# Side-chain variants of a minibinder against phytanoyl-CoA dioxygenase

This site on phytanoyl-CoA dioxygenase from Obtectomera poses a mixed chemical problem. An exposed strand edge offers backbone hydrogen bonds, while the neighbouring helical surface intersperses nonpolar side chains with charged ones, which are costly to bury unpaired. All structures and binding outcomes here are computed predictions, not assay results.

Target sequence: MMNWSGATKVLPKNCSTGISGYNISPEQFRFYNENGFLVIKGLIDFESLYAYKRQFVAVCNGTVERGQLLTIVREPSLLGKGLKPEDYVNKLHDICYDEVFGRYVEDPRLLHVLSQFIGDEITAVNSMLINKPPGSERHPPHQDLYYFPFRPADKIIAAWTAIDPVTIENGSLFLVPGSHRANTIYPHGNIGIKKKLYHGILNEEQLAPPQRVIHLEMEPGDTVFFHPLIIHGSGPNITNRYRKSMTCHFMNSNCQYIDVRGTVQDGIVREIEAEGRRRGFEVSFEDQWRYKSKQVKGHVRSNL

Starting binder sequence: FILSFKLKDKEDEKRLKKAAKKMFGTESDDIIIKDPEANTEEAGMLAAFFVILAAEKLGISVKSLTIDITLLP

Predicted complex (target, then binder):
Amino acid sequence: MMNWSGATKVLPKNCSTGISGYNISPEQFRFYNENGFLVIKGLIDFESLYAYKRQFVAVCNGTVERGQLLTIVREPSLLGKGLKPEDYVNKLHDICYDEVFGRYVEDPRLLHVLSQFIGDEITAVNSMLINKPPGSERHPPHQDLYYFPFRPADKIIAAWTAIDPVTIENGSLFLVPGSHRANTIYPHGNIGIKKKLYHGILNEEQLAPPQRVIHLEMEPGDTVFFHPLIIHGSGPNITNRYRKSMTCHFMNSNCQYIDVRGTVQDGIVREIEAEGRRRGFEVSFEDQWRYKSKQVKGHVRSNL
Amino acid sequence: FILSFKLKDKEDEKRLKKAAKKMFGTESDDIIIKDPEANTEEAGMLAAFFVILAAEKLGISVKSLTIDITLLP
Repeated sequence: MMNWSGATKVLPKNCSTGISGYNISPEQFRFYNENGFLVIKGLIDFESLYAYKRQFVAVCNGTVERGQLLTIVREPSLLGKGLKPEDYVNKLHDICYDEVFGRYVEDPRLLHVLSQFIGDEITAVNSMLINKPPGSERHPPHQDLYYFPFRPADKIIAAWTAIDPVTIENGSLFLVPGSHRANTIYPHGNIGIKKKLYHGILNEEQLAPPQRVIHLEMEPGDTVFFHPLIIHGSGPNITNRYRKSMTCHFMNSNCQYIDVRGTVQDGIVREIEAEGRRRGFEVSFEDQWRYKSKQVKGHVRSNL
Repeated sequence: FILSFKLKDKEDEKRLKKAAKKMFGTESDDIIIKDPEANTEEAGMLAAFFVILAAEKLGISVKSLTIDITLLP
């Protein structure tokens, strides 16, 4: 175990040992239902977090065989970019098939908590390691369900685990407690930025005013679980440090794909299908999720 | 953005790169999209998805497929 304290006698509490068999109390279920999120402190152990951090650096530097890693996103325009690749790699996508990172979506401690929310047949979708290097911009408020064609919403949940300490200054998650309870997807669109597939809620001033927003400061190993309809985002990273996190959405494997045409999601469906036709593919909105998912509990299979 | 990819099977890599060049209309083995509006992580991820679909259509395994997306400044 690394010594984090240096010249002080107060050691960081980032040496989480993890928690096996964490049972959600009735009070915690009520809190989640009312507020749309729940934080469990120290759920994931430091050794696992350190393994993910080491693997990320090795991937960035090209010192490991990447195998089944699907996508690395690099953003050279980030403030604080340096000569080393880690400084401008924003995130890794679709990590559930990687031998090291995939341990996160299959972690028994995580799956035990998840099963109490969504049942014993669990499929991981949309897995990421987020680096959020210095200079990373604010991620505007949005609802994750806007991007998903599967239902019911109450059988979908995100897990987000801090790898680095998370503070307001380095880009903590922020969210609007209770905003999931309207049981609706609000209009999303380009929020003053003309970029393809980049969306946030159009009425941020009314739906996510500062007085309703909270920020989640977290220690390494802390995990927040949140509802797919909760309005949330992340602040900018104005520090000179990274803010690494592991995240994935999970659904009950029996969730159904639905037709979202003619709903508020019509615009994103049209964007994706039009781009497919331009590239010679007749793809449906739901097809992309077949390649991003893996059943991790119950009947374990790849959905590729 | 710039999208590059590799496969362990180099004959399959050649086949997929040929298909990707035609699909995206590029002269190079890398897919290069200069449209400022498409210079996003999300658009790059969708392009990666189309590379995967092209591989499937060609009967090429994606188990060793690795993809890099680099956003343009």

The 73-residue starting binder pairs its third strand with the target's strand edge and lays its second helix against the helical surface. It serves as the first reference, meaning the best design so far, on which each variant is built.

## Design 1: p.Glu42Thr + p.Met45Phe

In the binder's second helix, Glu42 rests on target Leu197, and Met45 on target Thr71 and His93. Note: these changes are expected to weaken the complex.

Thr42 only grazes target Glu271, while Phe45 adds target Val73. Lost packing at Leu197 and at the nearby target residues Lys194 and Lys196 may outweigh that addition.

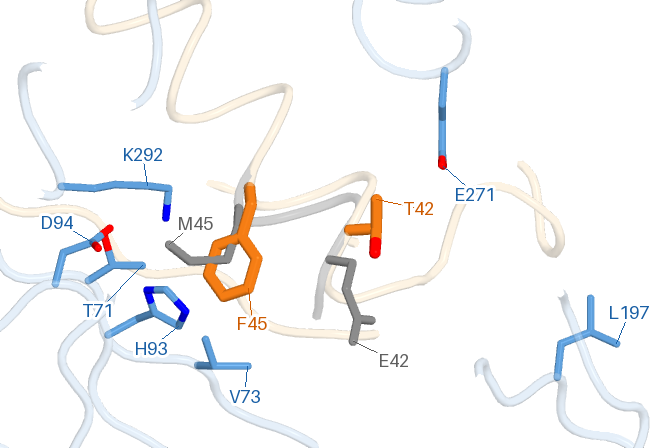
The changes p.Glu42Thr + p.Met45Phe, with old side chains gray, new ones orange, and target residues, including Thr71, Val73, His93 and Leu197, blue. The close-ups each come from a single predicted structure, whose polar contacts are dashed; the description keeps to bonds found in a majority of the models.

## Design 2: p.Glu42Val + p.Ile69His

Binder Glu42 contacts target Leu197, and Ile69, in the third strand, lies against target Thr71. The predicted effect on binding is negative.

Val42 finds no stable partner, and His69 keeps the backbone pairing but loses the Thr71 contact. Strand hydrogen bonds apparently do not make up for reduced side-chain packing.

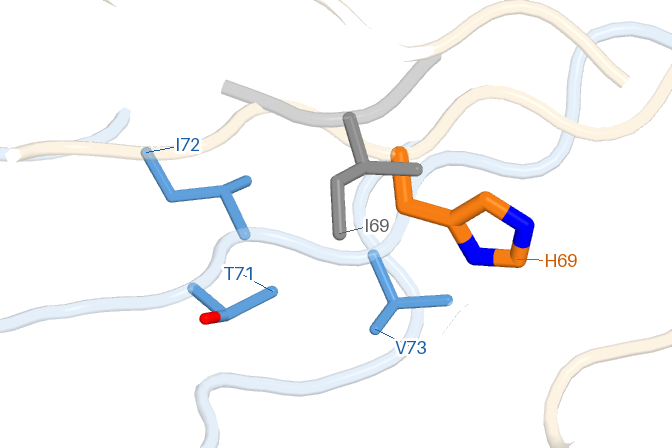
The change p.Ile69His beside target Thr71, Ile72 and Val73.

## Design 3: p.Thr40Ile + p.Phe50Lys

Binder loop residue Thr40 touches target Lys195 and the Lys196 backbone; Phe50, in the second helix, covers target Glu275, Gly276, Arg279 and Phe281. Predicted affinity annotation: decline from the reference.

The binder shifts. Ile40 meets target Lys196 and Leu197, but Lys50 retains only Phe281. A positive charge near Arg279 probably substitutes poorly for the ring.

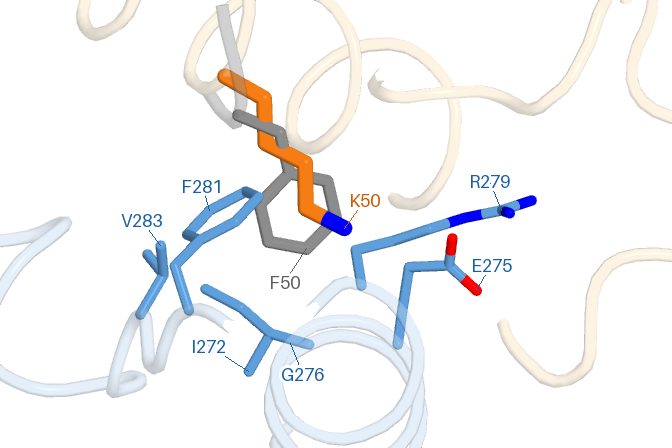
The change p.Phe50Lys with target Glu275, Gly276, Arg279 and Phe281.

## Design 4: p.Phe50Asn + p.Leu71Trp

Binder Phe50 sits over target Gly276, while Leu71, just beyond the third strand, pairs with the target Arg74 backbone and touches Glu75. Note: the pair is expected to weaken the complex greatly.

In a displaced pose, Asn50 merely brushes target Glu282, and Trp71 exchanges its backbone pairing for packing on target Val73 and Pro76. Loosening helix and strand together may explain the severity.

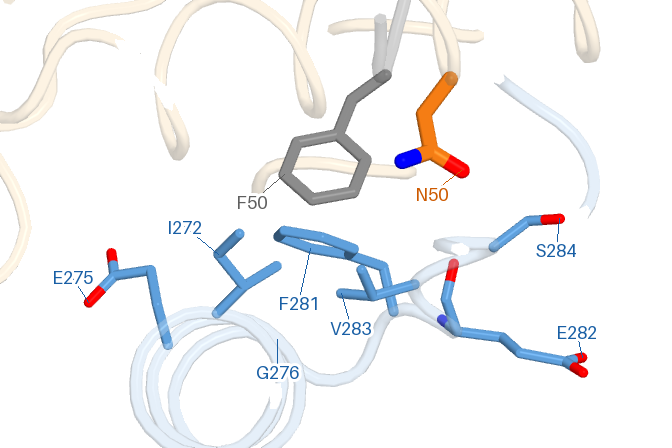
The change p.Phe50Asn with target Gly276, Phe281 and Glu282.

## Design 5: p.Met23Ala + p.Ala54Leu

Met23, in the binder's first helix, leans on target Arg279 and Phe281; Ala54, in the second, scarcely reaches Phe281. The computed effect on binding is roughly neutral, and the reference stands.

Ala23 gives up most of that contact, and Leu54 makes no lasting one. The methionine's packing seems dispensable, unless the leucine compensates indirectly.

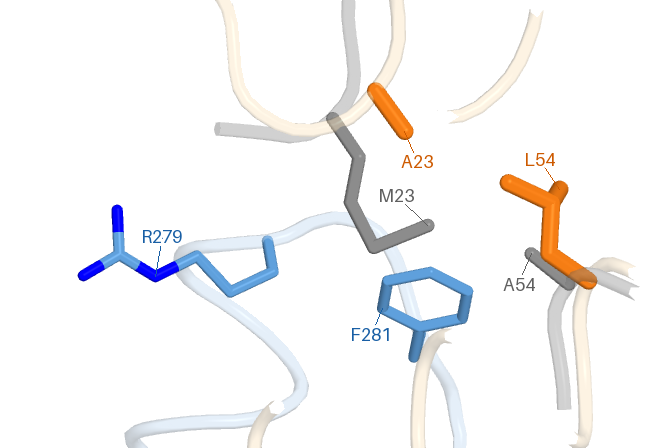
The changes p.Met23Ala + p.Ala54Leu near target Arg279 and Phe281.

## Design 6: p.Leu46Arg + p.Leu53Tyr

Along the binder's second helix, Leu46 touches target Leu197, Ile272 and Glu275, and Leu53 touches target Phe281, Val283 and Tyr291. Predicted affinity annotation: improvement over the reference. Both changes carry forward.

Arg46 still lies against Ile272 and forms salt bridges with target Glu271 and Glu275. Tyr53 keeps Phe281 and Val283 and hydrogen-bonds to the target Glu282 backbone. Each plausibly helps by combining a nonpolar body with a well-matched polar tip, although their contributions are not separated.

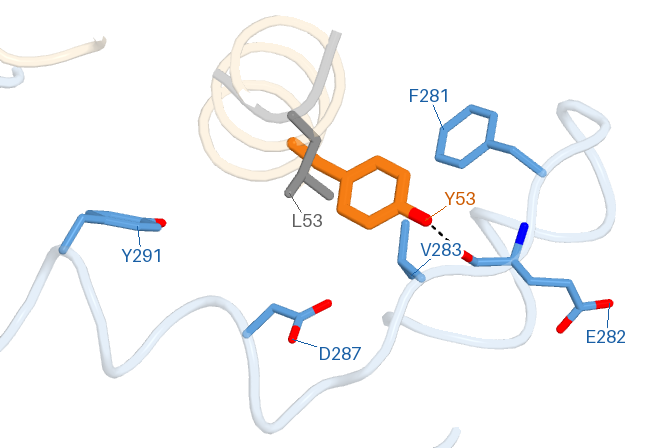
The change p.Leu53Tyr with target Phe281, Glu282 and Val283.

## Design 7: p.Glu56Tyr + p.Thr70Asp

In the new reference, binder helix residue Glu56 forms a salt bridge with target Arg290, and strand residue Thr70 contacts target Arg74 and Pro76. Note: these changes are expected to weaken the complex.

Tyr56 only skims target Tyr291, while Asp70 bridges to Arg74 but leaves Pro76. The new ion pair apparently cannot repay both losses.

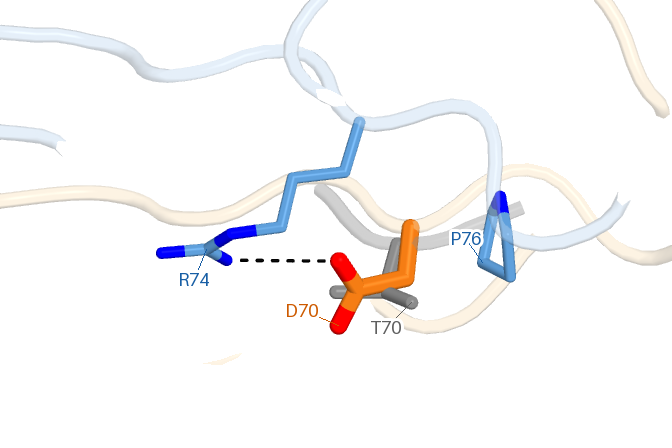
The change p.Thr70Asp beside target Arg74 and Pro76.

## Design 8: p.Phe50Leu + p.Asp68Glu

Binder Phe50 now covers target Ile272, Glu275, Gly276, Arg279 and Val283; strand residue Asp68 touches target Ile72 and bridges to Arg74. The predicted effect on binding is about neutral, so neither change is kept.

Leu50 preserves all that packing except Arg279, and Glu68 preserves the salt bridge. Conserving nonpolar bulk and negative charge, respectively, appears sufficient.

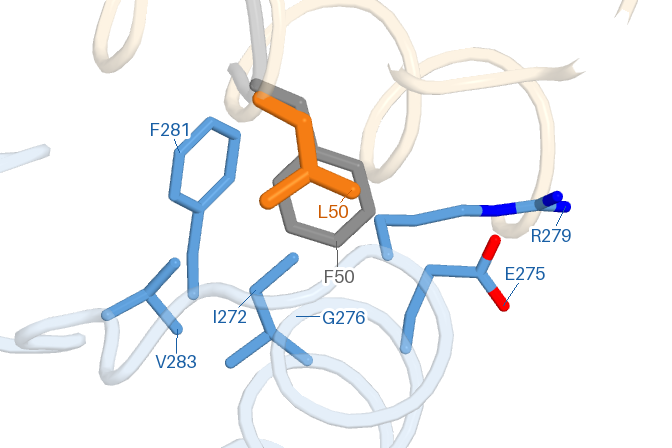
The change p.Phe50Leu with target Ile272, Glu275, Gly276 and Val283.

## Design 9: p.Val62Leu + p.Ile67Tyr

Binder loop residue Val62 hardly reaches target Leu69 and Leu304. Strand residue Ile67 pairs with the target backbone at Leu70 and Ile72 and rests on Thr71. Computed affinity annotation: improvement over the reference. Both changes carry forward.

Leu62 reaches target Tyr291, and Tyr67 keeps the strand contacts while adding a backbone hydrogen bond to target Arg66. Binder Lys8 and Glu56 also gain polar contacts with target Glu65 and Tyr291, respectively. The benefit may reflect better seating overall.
· · · · ·
## PROBLEM STATEMENT
Only the lines containing "negative" are needed; pull them out of the listing.

## OUTPUT FOR THIS TASK
Binder Glu42 contacts target Leu197, and Ile69, in the third strand, lies against target Thr71. The predicted effect on binding is negative.
Leu50 preserves all that packing except Arg279, and Glu68 preserves the salt bridge. Conserving nonpolar bulk and negative charge, respectively, appears sufficient.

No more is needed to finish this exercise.